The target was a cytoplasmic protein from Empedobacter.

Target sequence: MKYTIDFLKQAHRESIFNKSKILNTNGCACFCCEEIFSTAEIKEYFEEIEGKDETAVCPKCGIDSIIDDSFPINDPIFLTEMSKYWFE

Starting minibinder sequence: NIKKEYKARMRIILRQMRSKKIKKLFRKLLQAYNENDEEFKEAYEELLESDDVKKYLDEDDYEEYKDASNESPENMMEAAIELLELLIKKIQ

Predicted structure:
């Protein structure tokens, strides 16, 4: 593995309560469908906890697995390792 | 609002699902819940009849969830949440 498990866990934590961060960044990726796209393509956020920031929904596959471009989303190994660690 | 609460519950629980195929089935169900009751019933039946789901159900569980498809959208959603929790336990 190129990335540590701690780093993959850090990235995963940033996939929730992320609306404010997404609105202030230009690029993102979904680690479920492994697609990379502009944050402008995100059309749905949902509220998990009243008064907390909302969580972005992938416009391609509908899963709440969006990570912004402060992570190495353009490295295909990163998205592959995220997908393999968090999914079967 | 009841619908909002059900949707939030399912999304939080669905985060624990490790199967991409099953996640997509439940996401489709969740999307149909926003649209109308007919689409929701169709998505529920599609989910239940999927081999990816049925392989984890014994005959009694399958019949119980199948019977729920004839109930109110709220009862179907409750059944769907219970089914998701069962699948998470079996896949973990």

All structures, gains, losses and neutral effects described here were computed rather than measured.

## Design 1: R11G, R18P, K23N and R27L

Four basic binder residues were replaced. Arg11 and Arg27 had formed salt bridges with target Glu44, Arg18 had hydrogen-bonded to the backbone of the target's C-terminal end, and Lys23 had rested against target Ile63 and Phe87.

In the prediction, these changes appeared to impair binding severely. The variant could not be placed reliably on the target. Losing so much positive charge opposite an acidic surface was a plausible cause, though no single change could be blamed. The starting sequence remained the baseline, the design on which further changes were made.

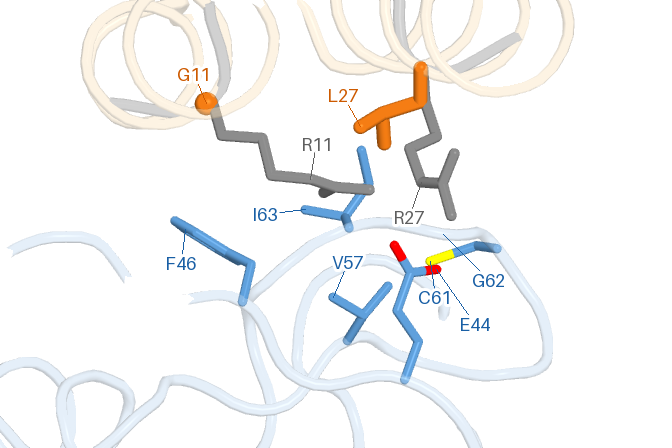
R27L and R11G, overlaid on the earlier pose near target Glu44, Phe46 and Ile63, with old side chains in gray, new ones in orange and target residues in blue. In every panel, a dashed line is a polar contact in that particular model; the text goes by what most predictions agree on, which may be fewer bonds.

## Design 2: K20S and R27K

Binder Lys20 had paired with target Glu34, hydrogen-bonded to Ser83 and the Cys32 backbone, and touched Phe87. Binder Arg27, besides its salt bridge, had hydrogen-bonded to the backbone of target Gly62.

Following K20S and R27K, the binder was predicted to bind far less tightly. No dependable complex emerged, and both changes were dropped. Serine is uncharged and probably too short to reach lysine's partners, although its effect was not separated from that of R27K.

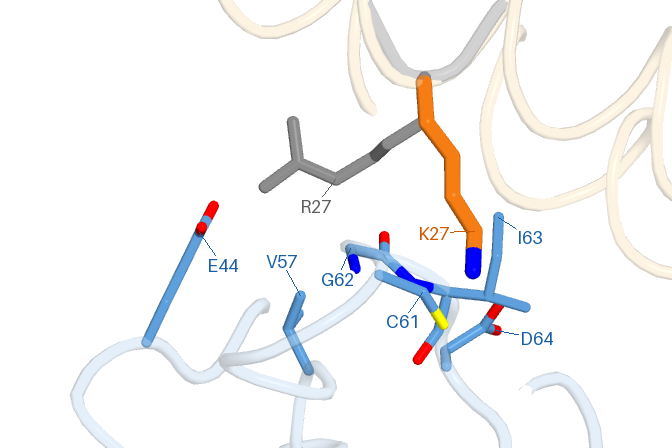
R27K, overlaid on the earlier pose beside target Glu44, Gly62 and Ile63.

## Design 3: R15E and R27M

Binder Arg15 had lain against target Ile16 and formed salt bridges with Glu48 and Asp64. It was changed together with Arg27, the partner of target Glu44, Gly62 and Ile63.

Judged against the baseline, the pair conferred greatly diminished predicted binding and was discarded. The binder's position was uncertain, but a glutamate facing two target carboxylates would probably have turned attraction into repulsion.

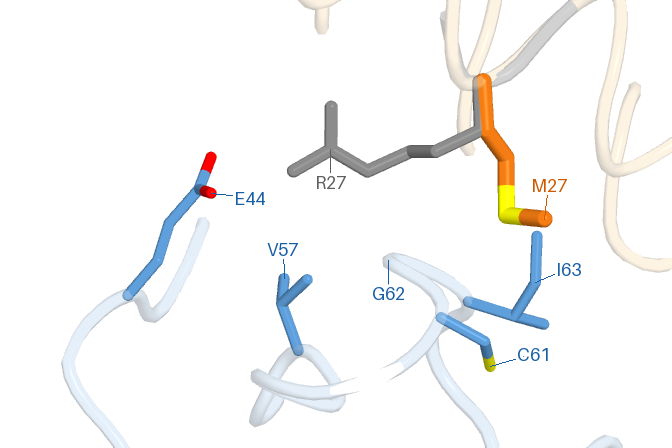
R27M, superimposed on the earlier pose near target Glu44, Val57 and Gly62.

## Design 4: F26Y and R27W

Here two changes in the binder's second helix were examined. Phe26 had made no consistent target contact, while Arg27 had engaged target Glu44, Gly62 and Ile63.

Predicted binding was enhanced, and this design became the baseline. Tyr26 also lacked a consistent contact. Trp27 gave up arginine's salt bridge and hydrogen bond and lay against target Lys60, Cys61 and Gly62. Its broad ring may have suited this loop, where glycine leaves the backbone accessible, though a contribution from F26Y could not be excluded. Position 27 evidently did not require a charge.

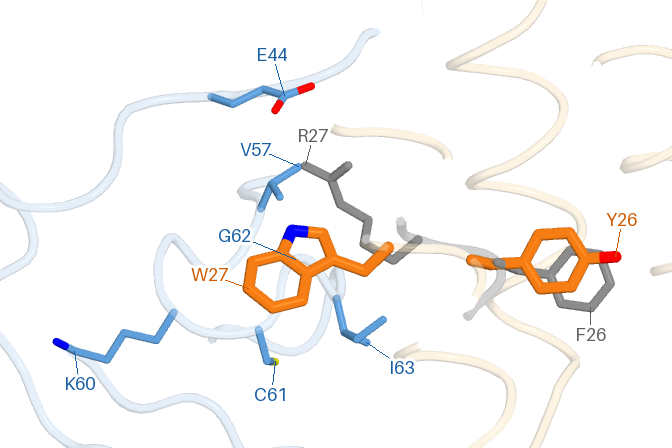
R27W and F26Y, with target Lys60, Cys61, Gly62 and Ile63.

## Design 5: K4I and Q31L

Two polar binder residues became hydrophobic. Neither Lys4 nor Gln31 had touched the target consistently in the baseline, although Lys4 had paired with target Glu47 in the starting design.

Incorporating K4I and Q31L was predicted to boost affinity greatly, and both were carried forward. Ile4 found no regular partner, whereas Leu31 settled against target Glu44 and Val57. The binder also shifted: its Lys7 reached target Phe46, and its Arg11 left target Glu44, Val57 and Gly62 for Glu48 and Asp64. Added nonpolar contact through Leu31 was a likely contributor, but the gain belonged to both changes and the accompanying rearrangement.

▸ Try it
All of the data above should be printed again exactly, though none of the pictures belong in the copy.

▸ Output
The target was a cytoplasmic protein from Empedobacter.

Target sequence: MKYTIDFLKQAHRESIFNKSKILNTNGCACFCCEEIFSTAEIKEYFEEIEGKDETAVCPKCGIDSIIDDSFPINDPIFLTEMSKYWFE

Starting minibinder sequence: NIKKEYKARMRIILRQMRSKKIKKLFRKLLQAYNENDEEFKEAYEELLESDDVKKYLDEDDYEEYKDASNESPENMMEAAIELLELLIKKIQ

Predicted structure:
């Protein structure tokens, strides 16, 4: 593995309560469908906890697995390792 | 609002699902819940009849969830949440 498990866990934590961060960044990726796209393509956020920031929904596959471009989303190994660690 | 609460519950629980195929089935169900009751019933039946789901159900569980498809959208959603929790336990 190129990335540590701690780093993959850090990235995963940033996939929730992320609306404010997404609105202030230009690029993102979904680690479920492994697609990379502009944050402008995100059309749905949902509220998990009243008064907390909302969580972005992938416009391609509908899963709440969006990570912004402060992570190495353009490295295909990163998205592959995220997908393999968090999914079967 | 009841619908909002059900949707939030399912999304939080669905985060624990490790199967991409099953996640997509439940996401489709969740999307149909926003649209109308007919689409929701169709998505529920599609989910239940999927081999990816049925392989984890014994005959009694399958019949119980199948019977729920004839109930109110709220009862179907409750059944769907219970089914998701069962699948998470079996896949973990």

All structures, gains, losses and neutral effects described here were computed rather than measured.

## Design 1: R11G, R18P, K23N and R27L

Four basic binder residues were replaced. Arg11 and Arg27 had formed salt bridges with target Glu44, Arg18 had hydrogen-bonded to the backbone of the target's C-terminal end, and Lys23 had rested against target Ile63 and Phe87.

In the prediction, these changes appeared to impair binding severely. The variant could not be placed reliably on the target. Losing so much positive charge opposite an acidic surface was a plausible cause, though no single change could be blamed. The starting sequence remained the baseline, the design on which further changes were made.

R27L and R11G, overlaid on the earlier pose near target Glu44, Phe46 and Ile63, with old side chains in gray, new ones in orange and target residues in blue. In every panel, a dashed line is a polar contact in that particular model; the text goes by what most predictions agree on, which may be fewer bonds.

## Design 2: K20S and R27K

Binder Lys20 had paired with target Glu34, hydrogen-bonded to Ser83 and the Cys32 backbone, and touched Phe87. Binder Arg27, besides its salt bridge, had hydrogen-bonded to the backbone of target Gly62.

Following K20S and R27K, the binder was predicted to bind far less tightly. No dependable complex emerged, and both changes were dropped. Serine is uncharged and probably too short to reach lysine's partners, although its effect was not separated from that of R27K.

R27K, overlaid on the earlier pose beside target Glu44, Gly62 and Ile63.

## Design 3: R15E and R27M

Binder Arg15 had lain against target Ile16 and formed salt bridges with Glu48 and Asp64. It was changed together with Arg27, the partner of target Glu44, Gly62 and Ile63.

Judged against the baseline, the pair conferred greatly diminished predicted binding and was discarded. The binder's position was uncertain, but a glutamate facing two target carboxylates would probably have turned attraction into repulsion.

R27M, superimposed on the earlier pose near target Glu44, Val57 and Gly62.

## Design 4: F26Y and R27W

Here two changes in the binder's second helix were examined. Phe26 had made no consistent target contact, while Arg27 had engaged target Glu44, Gly62 and Ile63.

Predicted binding was enhanced, and this design became the baseline. Tyr26 also lacked a consistent contact. Trp27 gave up arginine's salt bridge and hydrogen bond and lay against target Lys60, Cys61 and Gly62. Its broad ring may have suited this loop, where glycine leaves the backbone accessible, though a contribution from F26Y could not be excluded. Position 27 evidently did not require a charge.

R27W and F26Y, with target Lys60, Cys61, Gly62 and Ile63.

## Design 5: K4I and Q31L

Two polar binder residues became hydrophobic. Neither Lys4 nor Gln31 had touched the target consistently in the baseline, although Lys4 had paired with target Glu47 in the starting design.

Incorporating K4I and Q31L was predicted to boost affinity greatly, and both were carried forward. Ile4 found no regular partner, whereas Leu31 settled against target Glu44 and Val57. The binder also shifted: its Lys7 reached target Phe46, and its Arg11 left target Glu44, Val57 and Gly62 for Glu48 and Asp64. Added nonpolar contact through Leu31 was a likely contributor, but the gain belonged to both changes and the accompanying rearrangement.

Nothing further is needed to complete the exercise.